Rather than thinking about AI as a single feature, I approached it as a decision-support system. Each role in the translation workflow made fundamentally different decisions, which meant each required a different level of transparency. Translators needed immediate confidence signals while editing, reviewers needed visibility into how translations evolved over time, and project managers needed meaningful indicators of delivery risk. Designing around these decision points ensured AI complemented human expertise instead of overwhelming it with unnecessary information.
Impact
By bringing translation, collaboration, and quality assurance into a single workflow, Catch reduced friction across the entire translation experience and increased confidence in AI-assisted work.
Making AI confidence transparent through Translation Memory allowed linguists to distinguish between suggestions that needed review and those they could trust, reducing unnecessary editing without sacrificing quality.
Instead of asking users to provide explicit feedback, corrections became part of the natural editing workflow, creating a continuous feedback loop that improved both the product experience and the machine learning model.
Segment History and contextual Comments gave project managers visibility into translation decisions without interrupting linguists, reducing unnecessary communication while improving collaboration.

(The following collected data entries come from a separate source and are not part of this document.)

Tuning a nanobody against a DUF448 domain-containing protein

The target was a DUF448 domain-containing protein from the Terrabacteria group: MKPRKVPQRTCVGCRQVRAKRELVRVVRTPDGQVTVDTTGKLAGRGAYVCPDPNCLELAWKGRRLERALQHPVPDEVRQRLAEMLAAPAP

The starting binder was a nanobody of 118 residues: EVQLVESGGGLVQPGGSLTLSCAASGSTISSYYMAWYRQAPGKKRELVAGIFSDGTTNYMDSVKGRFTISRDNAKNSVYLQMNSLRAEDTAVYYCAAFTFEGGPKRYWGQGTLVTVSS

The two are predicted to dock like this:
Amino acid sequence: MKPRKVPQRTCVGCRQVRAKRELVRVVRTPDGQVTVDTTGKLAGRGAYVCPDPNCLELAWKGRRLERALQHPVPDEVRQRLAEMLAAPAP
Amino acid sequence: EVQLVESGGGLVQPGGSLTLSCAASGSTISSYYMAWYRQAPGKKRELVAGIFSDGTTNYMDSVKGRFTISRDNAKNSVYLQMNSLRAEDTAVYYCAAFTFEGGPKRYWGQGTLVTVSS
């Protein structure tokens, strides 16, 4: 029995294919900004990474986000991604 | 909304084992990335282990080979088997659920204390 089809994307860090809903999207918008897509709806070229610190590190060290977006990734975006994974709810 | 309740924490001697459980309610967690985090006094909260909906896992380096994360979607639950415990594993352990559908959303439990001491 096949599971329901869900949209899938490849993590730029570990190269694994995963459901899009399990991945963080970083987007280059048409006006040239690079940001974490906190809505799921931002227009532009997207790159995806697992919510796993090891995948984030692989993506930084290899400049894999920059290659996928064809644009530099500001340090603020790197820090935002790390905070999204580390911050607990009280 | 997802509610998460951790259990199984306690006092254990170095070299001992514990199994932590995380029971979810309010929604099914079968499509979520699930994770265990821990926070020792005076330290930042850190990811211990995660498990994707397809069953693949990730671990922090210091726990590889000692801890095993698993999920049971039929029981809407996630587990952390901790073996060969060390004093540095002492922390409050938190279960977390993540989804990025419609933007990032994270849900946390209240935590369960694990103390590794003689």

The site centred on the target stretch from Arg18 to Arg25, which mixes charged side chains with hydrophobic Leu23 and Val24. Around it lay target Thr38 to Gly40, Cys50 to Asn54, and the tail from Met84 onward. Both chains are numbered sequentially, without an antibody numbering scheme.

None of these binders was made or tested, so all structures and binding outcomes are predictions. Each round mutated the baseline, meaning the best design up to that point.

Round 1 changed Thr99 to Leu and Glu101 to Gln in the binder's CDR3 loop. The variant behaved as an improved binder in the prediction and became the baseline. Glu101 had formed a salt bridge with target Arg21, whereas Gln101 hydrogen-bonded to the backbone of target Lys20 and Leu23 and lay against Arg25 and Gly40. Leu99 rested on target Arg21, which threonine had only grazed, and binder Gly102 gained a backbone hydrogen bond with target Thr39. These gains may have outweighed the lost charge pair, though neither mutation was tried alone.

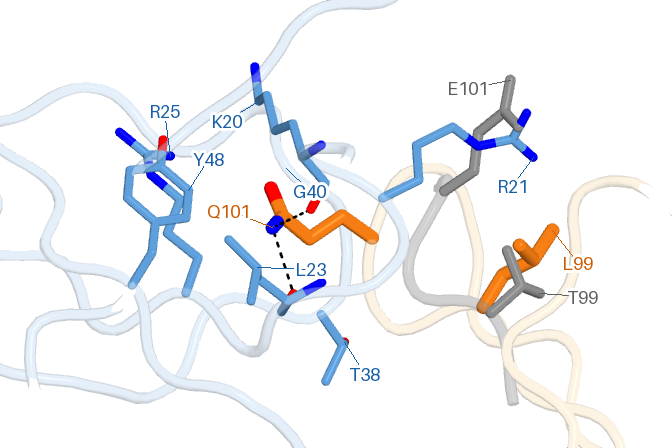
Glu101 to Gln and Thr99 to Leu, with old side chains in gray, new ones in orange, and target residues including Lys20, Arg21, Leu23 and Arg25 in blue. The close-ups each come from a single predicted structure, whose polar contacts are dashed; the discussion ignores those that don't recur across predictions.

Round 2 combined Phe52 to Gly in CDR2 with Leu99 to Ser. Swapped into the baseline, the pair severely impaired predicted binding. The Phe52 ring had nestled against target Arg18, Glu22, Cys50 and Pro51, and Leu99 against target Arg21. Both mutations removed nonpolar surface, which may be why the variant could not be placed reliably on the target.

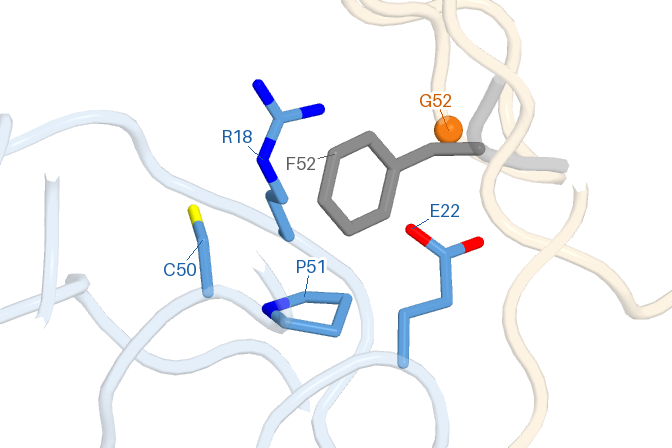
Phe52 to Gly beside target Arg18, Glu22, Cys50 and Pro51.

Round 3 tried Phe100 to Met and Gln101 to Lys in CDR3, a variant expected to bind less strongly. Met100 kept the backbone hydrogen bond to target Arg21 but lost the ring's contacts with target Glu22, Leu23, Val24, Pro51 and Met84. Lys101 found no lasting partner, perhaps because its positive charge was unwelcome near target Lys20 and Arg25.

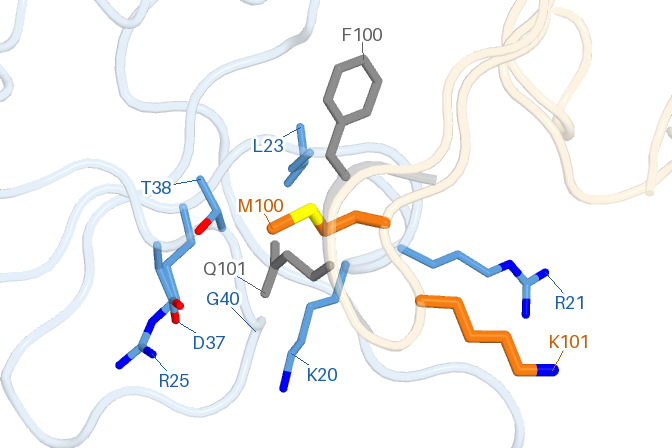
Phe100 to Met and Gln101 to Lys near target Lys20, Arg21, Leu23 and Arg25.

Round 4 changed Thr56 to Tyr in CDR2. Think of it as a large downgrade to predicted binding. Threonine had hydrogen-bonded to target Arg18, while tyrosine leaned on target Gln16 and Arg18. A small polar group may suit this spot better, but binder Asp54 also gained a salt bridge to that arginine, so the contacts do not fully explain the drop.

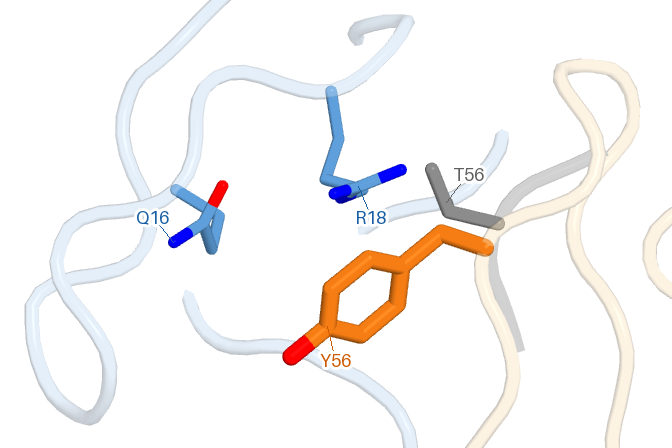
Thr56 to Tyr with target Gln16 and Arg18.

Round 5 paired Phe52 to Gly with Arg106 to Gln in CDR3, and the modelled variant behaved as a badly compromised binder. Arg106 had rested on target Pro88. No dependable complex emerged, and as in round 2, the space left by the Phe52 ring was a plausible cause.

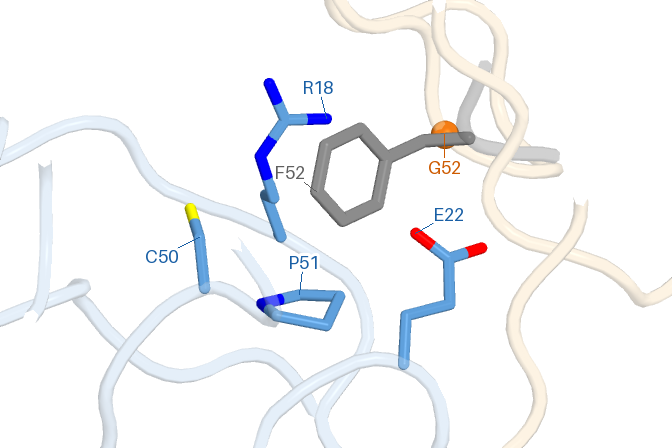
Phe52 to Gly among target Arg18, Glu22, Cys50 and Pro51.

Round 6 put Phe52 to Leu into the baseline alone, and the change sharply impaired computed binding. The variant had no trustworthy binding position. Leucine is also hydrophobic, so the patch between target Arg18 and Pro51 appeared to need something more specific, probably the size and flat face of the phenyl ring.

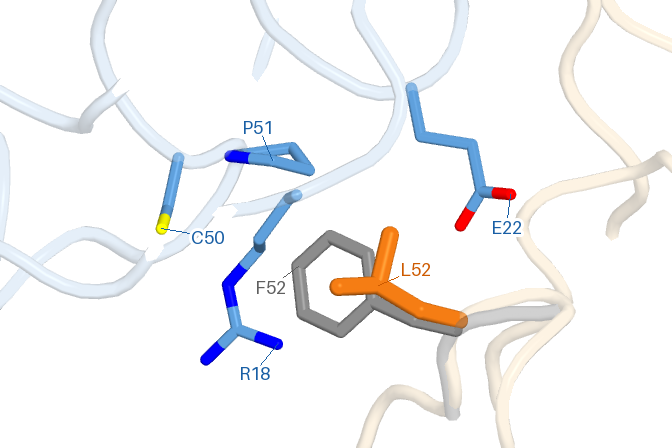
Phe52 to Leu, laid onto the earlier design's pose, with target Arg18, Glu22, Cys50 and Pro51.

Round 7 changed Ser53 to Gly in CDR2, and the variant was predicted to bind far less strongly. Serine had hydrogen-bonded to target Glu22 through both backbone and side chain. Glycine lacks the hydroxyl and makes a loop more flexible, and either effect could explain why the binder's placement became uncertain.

Catch became Lengoo's primary platform for enterprise translation, fundamentally changing how translators, reviewers, and project managers collaborated with AI. The impact wasn't driven by a single feature, but by a series of product decisions that made AI more transparent, collaboration more connected, and quality assurance part of the everyday workflow.
Learnings & key takeaways
Catch became the primary delivery platform for Lengoo's enterprise customers and established the foundation for a more scalable, AI-assisted translation workflow. Beyond the measurable improvements in efficiency and collaboration, the project fundamentally changed how the company captured and learned from human expertise, turning everyday translation work into a continuous feedback loop for improving machine learning.
For me, the project reinforced that designing AI products isn't about maximizing automation. It's about helping people understand, trust, and collaborate with intelligent systems in ways that make both the human and the technology better over time. That principle continues to shape how I approach AI-powered products today.
Before Catch, I thought the success of an AI product depended primarily on the quality of the model. This project taught me that trust is ultimately a design challenge. Giving users visibility into uncertainty, context, and decision history proved far more effective than trying to make AI feel invisible.
The most valuable outcome wasn't replacing human work with automation. It was designing a system where AI handled repetitive tasks while people remained responsible for judgment, creativity, and quality. When AI and human expertise complement each other, both become more effective.
The most valuable outcome of Catch wasn't building a translation platform. It was learning how thoughtful design can transform AI from a tool people use into a partner they trust. That experience fundamentally changed how I approach AI products today. Rather than asking "How can AI automate this?", I now ask "How can design help people understand, trust, and collaborate with AI?" It's a mindset I continue to bring to every AI-powered product I design.